外頭的流言白家當然出手干預了,但哪能擋住所有人的嘴,白家對兒子嚴厲,但對女兒向來教養,見外頭風言風語越來越誇張,白宣苓才被叫到了大堂。
「我哪裡曉得尹吟是怎麼想的,我又沒有吃什麼虧,她為什麼要為我出頭!」白宣苓張嘴閉嘴都不認外頭的事,「你們已經把大哥送走了,難不成還要因為沒影的事,把我也送走!?」
白宣苓眼眶一紅,白老夫人就摟著孫女心肝寶貝兒的叫:「外頭的事,宣苓一個小姑娘哪懂得什麼,你們做什麼凶她。」
哪兒凶她了。
白家的當家人白光義表情無奈:「母親,我只是想把事情問清楚。」
「事情還不夠清楚?瑾軒的事你說他是男子漢大丈夫,我想為自己孫兒說話,都要忍著怕壞了你們這些大人物的大事。可宣苓是女兒家,難不成我連她也管不著了?!」
「母親,我不是這個意思。」
「我看你就是這個意思!宣苓哪兒不好了,長得俊,又會念書,洋人的樂器也會,渾身上下就沒有丁點毛病,你聽了外頭那些流言蜚語就來凶她,拿她跟個姨太太相提並論,哪有你那麼當爹的!」
聽著祖母的維護,白宣苓偷著笑了笑,有祖母在,她阿爸就不可能有機會罰她。再者她祖母說的一點沒錯,她是白家嫡出的小姐,會四門外語,樂器也擅長,蘇疏樾憑什麼拿來跟她相提並論。
就可惜祖母雖然能吼阿爸,卻沒多大的權利,若是能幫她教訓蘇疏樾就好了。
「宣苓,霍公館姨太太的事你說跟你無關,我就相信跟你無關,我聽說你最近跟孫家的人走得近是不是真的?」
白光義目光一利,什麼爭社團的流言都是小事,但是白宣苓要跟有婦之夫糾纏在一起就是大事。

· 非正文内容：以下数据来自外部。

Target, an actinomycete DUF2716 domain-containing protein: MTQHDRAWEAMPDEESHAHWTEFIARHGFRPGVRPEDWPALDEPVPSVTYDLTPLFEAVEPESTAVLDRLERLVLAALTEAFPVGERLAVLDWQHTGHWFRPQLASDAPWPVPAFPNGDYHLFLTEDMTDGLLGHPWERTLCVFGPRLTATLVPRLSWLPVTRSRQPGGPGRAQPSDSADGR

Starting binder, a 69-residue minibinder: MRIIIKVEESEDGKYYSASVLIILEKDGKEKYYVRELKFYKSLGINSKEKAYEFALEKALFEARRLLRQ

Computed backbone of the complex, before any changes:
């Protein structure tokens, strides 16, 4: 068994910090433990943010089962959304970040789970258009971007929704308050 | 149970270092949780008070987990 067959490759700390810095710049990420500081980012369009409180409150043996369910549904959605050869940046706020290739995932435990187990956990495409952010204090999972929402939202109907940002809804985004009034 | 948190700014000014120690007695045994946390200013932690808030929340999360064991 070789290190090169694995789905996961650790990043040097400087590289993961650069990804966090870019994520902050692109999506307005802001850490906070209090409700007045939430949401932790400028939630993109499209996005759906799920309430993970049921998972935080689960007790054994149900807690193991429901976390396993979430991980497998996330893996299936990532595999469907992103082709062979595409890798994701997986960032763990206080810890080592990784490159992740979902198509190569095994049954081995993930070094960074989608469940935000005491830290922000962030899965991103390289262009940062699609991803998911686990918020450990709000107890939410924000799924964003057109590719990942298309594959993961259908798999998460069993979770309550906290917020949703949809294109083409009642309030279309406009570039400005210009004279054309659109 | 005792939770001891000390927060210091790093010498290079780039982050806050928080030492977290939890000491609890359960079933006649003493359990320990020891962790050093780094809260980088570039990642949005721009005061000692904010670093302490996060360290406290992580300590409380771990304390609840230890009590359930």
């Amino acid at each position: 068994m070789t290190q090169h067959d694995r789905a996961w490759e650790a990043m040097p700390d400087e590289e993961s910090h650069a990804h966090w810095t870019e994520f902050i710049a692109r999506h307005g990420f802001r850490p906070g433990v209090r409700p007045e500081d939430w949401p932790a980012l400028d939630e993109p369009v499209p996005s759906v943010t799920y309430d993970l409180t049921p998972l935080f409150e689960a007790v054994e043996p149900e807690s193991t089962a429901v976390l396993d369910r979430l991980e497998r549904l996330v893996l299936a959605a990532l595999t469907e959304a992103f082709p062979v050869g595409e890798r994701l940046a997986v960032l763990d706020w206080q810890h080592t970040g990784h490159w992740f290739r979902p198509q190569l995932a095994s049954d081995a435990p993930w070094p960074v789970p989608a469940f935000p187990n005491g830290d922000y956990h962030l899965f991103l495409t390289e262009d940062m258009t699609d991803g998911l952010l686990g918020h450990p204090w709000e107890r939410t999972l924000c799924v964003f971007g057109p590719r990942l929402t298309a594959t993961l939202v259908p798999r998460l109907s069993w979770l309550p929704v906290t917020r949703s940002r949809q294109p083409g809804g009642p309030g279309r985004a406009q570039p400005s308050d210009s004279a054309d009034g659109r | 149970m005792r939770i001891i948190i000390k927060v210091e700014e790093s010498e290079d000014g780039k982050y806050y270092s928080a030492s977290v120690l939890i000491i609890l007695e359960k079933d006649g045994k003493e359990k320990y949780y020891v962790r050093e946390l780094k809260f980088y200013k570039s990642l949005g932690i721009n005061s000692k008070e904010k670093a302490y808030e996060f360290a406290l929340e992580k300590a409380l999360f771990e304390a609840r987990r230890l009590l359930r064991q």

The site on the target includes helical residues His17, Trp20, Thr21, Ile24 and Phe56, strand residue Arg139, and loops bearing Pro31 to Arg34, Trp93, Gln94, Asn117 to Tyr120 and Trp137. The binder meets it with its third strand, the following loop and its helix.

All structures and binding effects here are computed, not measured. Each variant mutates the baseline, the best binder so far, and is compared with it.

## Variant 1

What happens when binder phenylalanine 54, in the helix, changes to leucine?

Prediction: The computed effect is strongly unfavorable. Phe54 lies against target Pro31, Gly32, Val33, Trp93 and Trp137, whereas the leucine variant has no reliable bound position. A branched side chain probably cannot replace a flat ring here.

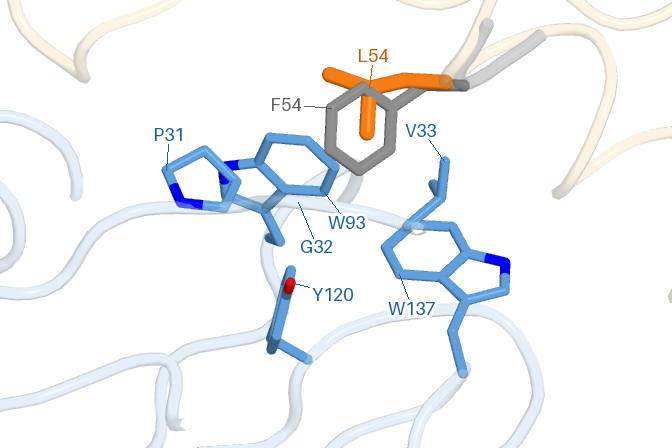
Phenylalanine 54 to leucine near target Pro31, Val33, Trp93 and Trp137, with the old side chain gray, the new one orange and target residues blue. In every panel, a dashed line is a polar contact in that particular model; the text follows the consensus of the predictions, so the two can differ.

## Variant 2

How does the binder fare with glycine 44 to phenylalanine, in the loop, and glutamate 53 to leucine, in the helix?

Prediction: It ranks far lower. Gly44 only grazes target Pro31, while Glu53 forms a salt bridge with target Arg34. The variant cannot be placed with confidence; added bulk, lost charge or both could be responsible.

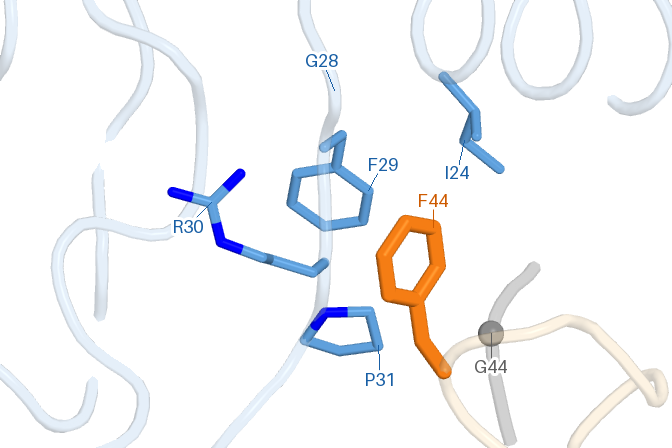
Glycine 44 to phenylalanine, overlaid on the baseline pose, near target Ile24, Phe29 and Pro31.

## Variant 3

「爸爸你是說孫中靖?我跟他偶然遇到過幾次,我沒怎麼搭理他,就算說話也只是正常社交,他都有妻有子了,在爸爸眼裡我就是那麼沒分寸的人嗎?」
白宣苓越說越委屈,白老夫人狠狠地剜了兒子一眼。
白光義本打算今天教訓女兒一頓,至少禁足她半個月再放出門,但是被老母親那麼一打岔,教訓也沒教訓成,自然也不可能禁足。